上官蓉垂首,张着双臂,“蓉婆婆?你叫我蓉婆婆,你看我有那么老。”

洛俪从上到下的打量一番,看上去真的很年轻,最多也就三十来岁,可祖母唤的是“蓉姐姐”,到了她这儿,不就是该唤“蓉婆婆”,洛俪连忙改口,“蓉姨!”

上官蓉叫嚷道:“谁让你唤蓉姨的,叫声‘娘’来听听。”

娘…

第127章 高人要当娘2

上官蓉叫嚷道:“谁让你唤蓉姨的,叫声‘娘’来听听。”

娘…

洛俪瞪大眼睛,前世今生,“娘”这个词,她没叫过啊,她亲娘早死,她唤吴氏“母亲”,从来没唤过“娘”,不能这样欺负小孩子的,虽然前世活了二十几岁,可面前这个人比她两世加起来都还要年长啊。

上官蓉弯下腰,用手捏着洛俪粉嫩的小脸,“俪儿乖,叫声‘娘’?”

“可你不是我娘。”

“你弹琴弹到心脉受损,是我们救了你的命,我们对你恩同再造,让你唤声爹、娘怎了?”

上官蓉突然觉得多一个小姑娘不错,可以逗她玩,还能解闷。

洛俪拧着眉头,“我祖母唤你蓉姐姐,我唤你娘,这不是乱了辈份?不好。”

上官蓉乐了,“邪哥哥,快瞧,她这小表情好可爱,真可爱!乖乖,让娘抱抱。”

这女人是哪来的怪物?

根本就是玩闹性子。

而那个飘逸如仙的男子,居然没有阻止的意思,由着她捏着洛俪一脸苦相的小脸,还任她抱着,任她抚摸、揉挫。
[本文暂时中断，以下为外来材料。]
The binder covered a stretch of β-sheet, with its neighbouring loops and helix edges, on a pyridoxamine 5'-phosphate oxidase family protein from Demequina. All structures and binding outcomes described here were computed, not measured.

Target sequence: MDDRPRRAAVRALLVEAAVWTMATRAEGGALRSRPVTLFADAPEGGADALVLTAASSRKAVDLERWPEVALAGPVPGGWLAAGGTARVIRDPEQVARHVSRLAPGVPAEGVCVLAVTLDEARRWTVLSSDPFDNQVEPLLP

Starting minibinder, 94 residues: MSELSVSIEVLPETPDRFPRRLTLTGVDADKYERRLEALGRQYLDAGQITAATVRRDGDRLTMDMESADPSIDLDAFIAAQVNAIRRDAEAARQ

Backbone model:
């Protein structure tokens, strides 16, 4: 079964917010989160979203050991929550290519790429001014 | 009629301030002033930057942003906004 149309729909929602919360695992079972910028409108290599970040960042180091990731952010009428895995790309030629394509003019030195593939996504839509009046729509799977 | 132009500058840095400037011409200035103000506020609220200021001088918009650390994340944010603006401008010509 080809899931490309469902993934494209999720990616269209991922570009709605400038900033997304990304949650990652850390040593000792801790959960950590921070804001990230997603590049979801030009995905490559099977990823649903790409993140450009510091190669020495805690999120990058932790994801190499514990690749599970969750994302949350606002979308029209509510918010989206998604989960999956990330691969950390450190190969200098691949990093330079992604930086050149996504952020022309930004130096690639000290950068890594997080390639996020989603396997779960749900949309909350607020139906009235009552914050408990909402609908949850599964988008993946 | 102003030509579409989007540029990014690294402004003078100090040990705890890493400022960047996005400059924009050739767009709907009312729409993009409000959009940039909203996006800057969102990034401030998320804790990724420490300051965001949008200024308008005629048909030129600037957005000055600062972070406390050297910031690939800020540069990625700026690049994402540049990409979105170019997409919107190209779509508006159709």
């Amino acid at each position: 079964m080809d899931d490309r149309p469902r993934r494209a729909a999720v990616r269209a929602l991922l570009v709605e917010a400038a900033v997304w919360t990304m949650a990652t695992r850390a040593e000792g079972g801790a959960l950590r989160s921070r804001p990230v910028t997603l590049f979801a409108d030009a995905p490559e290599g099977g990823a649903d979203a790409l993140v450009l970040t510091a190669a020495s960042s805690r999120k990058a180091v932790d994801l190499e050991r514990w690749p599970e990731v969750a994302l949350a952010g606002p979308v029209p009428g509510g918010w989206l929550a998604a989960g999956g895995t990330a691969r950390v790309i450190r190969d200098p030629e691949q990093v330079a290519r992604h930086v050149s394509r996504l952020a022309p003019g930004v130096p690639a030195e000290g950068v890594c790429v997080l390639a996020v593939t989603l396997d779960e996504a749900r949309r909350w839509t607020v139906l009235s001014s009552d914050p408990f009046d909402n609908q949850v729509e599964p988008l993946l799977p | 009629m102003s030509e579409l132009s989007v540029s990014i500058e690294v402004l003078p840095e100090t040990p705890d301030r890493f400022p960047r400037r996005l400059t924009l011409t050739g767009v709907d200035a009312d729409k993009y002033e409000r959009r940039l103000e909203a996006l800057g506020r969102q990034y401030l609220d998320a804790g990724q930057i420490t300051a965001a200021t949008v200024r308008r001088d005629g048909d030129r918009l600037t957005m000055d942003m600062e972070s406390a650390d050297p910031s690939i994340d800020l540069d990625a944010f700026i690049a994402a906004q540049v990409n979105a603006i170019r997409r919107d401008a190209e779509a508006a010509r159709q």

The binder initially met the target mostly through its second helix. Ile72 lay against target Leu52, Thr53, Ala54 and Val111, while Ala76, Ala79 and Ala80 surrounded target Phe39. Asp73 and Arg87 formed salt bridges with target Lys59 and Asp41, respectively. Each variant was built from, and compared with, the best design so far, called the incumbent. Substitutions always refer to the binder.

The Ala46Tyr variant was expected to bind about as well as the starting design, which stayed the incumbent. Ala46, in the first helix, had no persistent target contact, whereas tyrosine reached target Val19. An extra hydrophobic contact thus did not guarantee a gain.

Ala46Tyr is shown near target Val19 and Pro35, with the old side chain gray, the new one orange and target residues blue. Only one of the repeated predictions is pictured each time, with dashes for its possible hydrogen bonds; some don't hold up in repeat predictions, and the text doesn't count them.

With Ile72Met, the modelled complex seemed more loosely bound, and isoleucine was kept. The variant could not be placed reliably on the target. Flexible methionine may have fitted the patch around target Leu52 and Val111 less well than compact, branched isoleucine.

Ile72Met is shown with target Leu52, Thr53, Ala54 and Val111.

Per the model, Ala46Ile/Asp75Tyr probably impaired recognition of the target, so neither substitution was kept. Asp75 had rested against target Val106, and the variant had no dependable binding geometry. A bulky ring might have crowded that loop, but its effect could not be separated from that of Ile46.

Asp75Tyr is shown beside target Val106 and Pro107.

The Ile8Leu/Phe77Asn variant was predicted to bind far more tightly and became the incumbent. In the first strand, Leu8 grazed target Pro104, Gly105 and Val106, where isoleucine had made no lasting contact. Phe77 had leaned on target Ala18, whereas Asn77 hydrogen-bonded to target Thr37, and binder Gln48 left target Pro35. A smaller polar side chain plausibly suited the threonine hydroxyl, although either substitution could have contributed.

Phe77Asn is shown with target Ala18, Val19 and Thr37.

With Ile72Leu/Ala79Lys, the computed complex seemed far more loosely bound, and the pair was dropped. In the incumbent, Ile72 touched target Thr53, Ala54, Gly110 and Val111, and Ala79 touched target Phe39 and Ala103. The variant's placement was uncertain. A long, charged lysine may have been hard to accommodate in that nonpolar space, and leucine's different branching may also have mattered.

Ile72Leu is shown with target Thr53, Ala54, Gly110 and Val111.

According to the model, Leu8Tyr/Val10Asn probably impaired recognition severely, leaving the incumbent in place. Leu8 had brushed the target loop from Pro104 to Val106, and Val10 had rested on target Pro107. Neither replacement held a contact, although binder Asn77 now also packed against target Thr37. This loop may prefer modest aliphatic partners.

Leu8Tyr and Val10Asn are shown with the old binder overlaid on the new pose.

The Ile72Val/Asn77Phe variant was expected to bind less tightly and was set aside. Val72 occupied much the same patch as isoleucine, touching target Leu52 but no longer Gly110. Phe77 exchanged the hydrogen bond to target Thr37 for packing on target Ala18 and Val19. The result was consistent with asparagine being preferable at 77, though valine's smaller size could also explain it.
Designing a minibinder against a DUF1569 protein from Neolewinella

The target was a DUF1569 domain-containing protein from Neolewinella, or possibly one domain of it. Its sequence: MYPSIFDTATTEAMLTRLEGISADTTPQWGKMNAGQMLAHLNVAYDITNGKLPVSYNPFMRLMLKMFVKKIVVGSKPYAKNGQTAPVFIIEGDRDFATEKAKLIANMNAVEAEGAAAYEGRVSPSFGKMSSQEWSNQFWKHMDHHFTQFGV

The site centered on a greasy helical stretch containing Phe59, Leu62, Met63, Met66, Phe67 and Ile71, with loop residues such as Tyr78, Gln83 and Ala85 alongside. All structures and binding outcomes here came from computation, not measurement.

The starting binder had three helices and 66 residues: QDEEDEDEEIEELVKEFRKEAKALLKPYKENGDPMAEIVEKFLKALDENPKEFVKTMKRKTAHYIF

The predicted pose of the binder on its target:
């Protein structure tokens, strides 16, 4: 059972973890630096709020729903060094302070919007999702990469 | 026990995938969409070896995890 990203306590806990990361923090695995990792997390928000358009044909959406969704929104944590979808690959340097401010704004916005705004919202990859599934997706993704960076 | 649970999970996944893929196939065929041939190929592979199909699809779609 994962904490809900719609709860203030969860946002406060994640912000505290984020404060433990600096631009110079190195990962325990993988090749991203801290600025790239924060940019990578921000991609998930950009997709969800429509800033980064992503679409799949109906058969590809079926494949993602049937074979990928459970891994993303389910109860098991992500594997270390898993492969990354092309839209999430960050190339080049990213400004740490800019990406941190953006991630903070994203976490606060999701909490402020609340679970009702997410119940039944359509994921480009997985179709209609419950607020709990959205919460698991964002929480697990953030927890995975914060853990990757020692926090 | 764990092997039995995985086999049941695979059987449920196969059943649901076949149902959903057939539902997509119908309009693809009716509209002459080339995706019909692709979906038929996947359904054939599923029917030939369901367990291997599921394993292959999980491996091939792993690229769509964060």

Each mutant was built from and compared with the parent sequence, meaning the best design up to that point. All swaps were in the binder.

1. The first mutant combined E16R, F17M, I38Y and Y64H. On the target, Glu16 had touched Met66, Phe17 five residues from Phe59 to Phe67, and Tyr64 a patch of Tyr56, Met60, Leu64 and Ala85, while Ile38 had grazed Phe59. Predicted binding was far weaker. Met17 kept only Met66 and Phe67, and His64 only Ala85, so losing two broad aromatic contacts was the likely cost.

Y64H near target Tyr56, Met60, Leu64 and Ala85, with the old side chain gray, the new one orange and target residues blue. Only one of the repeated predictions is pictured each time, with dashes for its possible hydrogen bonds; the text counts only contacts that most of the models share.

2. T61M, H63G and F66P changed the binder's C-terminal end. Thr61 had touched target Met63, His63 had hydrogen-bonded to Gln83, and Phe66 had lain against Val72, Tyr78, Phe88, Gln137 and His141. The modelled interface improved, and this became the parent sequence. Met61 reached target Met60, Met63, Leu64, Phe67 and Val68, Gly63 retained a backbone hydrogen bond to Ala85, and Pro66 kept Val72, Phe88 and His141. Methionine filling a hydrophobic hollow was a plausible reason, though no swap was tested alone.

祖母说的世外高人,说的本事无双的人,莫不就是眼前两个人。

抱了人,捏了脸,还像哄婴儿一样给她唱催眠曲,这又是闹的哪般?

洛俪要吃饭,上官蓉非要喂,“你这么小,怎么能自己吃呢,让娘给你喂。”

洛俪直接怒了,跳起来大吼:“蓉姨婆,我十岁了,不是一岁,为什么要你喂?你不要总捏我的脸,捏得很疼的;你那不是抱我,就是揉我,把我当成馒头了!一看你就是没带过小孩子的,不许再虐/待我!”

她一把夺过饭碗,自己大口地扒拉着饭,“祖母哄我,说蓉姨婆是个美丽温柔,像仙女一样的人物,原来都是骗人的!”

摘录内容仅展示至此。